Der Verein ist dem Gedanken verbunden, mit dem Lebensende konfrontierte Menschen in ihrer Auseinandersetzung mit Krankheit, Alter und Sterben zu unterstützen und bei ihren je individuellen Bedürfnissen und Besonderheiten entlastend zur Seite zu stehen. Aber auch in der Öffentlichkeit dem Tabu entgegenzuwirken, Barrieren abzubauen und ein kompetenter Partner anderer Versorgungseinheiten zu sein sind Aufgaben des Vereins. Weil der letzte Lebensabschnitt im Falle von schwerer Krankheit nur dann zu Hause erlebbar ist, wenn alle wichtigen Versorgungspartner wie Ärzte, Pflegedienste, Seelsorger u.v.m. ihren Beitrag leisten, ist Hospizarbeit im Wesentlichen auch Netzwerkarbeit. Ein multidisziplinäres Netz zu schaffen, das Patienten und Angehörige in ihrer Not trägt, ist Ziel in der Koordination. Dazu ist es wichtig, dass der Verein als juristisch eigenständige und unabhängige Einheit organisiert ist.
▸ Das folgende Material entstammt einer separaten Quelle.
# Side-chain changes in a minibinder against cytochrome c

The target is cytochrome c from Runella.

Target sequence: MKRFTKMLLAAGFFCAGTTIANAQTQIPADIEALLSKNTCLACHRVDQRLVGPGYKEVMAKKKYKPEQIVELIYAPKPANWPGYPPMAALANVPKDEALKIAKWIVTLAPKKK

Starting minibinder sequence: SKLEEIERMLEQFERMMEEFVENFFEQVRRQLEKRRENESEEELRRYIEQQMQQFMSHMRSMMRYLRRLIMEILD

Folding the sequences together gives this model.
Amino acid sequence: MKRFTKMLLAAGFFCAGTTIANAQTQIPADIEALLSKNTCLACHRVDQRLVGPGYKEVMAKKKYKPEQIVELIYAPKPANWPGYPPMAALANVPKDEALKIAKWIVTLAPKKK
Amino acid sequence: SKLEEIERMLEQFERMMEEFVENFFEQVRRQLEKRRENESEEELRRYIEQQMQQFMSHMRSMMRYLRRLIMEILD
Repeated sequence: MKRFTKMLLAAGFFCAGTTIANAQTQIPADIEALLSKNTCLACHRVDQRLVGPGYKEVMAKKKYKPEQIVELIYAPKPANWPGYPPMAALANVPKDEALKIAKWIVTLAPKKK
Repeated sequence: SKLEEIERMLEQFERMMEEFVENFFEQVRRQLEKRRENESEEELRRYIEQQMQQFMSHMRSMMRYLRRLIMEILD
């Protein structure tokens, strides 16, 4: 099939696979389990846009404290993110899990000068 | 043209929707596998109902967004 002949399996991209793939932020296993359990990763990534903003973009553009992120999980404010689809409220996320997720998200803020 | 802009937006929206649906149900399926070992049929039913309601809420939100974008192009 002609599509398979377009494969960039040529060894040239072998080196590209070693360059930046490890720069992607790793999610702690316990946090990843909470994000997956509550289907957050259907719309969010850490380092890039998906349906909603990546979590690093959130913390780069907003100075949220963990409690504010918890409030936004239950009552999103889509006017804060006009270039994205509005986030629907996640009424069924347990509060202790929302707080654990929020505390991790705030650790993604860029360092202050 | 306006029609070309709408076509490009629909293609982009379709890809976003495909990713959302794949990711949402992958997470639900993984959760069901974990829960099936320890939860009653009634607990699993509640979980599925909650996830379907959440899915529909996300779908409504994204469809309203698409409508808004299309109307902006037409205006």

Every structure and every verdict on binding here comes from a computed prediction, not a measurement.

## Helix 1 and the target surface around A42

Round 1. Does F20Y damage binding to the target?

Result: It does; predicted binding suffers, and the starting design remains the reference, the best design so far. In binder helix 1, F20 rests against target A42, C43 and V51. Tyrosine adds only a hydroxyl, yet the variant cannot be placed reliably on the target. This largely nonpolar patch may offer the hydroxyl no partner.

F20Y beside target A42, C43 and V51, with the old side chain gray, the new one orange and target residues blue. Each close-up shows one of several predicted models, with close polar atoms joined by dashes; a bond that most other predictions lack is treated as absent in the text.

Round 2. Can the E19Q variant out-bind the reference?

Als Mitglied im Bayerischen Hospiz- und Palliativverband e.V. sehen wir uns den Grundsätzen auf Landes- und Bundesebene in Bezug auf Qualifizierung in Ehrenamt und Hauptamt, Netzwerkarbeit und Öffentlichkeitsarbeit, aber auch dem multidisziplinären Ansatz verpflichtet und fördern den Verbleib des Patienten in der vertrauten Umgebung, wo dies für Betroffene Priorität hat. Wir erfüllen die Rahmenbedingungen nach §39a SGB V und arbeiten nach den Voraussetzungen des Gesetzgebers wie auch der Krankenkassen.

Hospizarbeit hat mit der Gründung des St. Christophers’s Hospice in London durch Cicely Saunders 1967 begonnen. Etwas später hat sie in Deutschland eine hohe Aufmerksamkeit erfahren, weil engagierte Bürgerinnen und Bürger damit angefangen haben, die Nöte Sterbender zu thematisieren und an deren Situation etwas zu verändern. Weil Begleitung im Sterben kein alleiniger Auftrag von Institutionen ist, sondern zutiefst ein Teil gesellschaftlichen Lebens, soll diese ein Engagement der Bürger, auch in Germering, bleiben. Das bürgerschaftliche Engagement bildet sich deshalb ab in der ehrenamtlichen Tätigkeit der Sterbebegleiter/innen, der ehrenamtlichen Mitwirkung bei anderen Aufgaben wie z. B. als Vorstandsmitglied, aber auch in der Finanzierung der Hospizarbeit durch Spender und Fördermitglieder.

Das Wissen um die eigene Geschichte ist ein solider Grundstein, um die Gegenwart meistern und eine bessere Zukunft aufbauen zu können.